— Data —
═══
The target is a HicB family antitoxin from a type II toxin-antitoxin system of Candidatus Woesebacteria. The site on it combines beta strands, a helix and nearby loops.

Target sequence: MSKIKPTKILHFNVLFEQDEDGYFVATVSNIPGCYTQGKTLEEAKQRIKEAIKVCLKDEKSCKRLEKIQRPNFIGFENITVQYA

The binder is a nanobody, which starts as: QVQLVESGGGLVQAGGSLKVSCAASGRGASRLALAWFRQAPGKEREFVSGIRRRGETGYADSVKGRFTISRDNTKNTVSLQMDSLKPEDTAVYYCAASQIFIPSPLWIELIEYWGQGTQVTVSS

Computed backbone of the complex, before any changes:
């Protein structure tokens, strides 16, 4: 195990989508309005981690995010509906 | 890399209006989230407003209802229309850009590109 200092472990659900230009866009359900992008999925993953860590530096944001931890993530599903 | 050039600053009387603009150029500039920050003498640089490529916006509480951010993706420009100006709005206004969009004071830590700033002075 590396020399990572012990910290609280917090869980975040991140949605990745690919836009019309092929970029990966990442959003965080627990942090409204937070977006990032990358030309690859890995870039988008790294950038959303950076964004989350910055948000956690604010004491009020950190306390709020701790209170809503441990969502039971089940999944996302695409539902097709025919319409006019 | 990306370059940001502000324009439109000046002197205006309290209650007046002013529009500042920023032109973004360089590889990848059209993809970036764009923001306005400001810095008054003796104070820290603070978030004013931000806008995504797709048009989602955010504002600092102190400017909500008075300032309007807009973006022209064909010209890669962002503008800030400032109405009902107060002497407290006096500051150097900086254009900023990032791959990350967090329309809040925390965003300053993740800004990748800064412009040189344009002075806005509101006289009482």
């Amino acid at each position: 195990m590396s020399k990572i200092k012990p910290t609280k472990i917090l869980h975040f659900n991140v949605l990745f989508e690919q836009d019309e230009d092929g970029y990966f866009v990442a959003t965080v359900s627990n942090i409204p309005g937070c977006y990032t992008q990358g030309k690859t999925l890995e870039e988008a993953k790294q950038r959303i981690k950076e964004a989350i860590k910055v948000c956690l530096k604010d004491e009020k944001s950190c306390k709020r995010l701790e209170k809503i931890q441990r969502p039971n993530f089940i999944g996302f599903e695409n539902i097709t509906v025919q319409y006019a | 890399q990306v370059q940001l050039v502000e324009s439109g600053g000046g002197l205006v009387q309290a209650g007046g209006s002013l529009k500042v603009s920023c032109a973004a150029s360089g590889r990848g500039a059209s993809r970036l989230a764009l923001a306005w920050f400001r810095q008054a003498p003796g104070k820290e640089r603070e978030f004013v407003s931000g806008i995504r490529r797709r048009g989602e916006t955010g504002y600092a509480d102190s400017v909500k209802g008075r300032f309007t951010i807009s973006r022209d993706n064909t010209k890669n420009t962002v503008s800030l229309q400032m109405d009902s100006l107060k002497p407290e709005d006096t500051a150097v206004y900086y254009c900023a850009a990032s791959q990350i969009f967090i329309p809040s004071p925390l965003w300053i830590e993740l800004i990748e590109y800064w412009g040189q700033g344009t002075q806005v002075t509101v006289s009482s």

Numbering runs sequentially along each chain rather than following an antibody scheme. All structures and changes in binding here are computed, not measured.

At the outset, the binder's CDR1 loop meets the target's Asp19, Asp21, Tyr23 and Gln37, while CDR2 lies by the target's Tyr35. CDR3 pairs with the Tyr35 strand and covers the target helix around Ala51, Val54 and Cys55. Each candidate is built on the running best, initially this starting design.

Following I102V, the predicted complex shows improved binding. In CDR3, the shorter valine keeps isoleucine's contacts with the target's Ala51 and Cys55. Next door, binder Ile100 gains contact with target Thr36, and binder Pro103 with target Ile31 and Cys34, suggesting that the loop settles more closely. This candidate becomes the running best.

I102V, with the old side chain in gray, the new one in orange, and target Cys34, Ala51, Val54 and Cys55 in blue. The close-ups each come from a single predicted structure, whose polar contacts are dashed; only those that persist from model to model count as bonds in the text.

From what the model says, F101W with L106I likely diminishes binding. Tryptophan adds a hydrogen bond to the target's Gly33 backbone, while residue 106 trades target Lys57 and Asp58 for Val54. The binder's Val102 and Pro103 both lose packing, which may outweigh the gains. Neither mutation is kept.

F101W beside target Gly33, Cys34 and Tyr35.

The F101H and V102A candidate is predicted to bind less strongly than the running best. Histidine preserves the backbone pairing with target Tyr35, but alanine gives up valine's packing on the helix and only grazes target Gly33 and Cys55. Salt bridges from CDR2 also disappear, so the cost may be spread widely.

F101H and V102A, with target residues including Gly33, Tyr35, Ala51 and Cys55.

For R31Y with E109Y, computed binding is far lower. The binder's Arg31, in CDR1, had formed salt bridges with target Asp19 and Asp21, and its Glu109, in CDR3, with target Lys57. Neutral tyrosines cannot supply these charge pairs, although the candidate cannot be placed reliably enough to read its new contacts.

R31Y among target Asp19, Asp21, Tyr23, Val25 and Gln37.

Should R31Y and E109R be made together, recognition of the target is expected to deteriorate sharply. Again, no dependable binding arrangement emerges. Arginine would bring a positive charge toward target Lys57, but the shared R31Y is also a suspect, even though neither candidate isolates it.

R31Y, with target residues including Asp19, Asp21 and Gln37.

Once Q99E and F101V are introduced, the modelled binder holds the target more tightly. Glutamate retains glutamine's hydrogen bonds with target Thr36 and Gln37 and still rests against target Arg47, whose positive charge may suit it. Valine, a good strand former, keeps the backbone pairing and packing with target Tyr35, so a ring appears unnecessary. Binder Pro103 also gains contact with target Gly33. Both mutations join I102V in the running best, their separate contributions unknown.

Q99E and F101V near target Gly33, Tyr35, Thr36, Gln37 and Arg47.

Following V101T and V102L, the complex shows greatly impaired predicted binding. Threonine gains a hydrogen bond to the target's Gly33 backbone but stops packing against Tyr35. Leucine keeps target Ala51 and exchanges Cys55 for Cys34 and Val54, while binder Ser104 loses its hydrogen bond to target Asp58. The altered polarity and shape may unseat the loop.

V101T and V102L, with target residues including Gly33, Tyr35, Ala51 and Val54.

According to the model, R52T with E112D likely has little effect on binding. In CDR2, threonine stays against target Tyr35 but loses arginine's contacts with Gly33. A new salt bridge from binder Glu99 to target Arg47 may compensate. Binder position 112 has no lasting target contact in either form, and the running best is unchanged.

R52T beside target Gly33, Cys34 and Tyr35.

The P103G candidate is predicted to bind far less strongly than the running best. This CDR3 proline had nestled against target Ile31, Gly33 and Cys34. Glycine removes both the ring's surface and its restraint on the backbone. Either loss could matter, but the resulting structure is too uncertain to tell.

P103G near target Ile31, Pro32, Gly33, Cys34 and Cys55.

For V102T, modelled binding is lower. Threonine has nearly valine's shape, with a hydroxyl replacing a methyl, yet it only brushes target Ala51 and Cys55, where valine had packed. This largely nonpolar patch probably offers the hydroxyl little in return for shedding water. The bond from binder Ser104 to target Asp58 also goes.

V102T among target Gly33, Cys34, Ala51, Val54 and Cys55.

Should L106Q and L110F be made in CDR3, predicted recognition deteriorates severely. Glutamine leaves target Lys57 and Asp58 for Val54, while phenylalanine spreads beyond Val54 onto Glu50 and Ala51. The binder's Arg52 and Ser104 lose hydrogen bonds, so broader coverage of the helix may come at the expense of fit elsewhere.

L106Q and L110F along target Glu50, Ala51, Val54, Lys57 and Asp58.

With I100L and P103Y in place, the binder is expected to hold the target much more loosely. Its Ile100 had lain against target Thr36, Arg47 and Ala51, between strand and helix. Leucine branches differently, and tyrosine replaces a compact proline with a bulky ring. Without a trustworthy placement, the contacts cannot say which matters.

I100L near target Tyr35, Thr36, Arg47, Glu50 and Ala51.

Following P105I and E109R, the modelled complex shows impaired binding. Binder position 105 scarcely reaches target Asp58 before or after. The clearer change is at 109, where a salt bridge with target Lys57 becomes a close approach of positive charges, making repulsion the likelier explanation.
═══
Begin at the line that has "P103G near target" in the entries above; stop after the line that has "With I100L and". Transcribe exactly those lines and no others.

— Exercise answer —
P103G near target Ile31, Pro32, Gly33, Cys34 and Cys55.

For V102T, modelled binding is lower. Threonine has nearly valine's shape, with a hydroxyl replacing a methyl, yet it only brushes target Ala51 and Cys55, where valine had packed. This largely nonpolar patch probably offers the hydroxyl little in return for shedding water. The bond from binder Ser104 to target Asp58 also goes.

V102T among target Gly33, Cys34, Ala51, Val54 and Cys55.

Should L106Q and L110F be made in CDR3, predicted recognition deteriorates severely. Glutamine leaves target Lys57 and Asp58 for Val54, while phenylalanine spreads beyond Val54 onto Glu50 and Ala51. The binder's Arg52 and Ser104 lose hydrogen bonds, so broader coverage of the helix may come at the expense of fit elsewhere.

L106Q and L110F along target Glu50, Ala51, Val54, Lys57 and Asp58.

With I100L and P103Y in place, the binder is expected to hold the target much more loosely. Its Ile100 had lain against target Thr36, Arg47 and Ala51, between strand and helix. Leucine branches differently, and tyrosine replaces a compact proline with a bulky ring. Without a trustworthy placement, the contacts cannot say which matters.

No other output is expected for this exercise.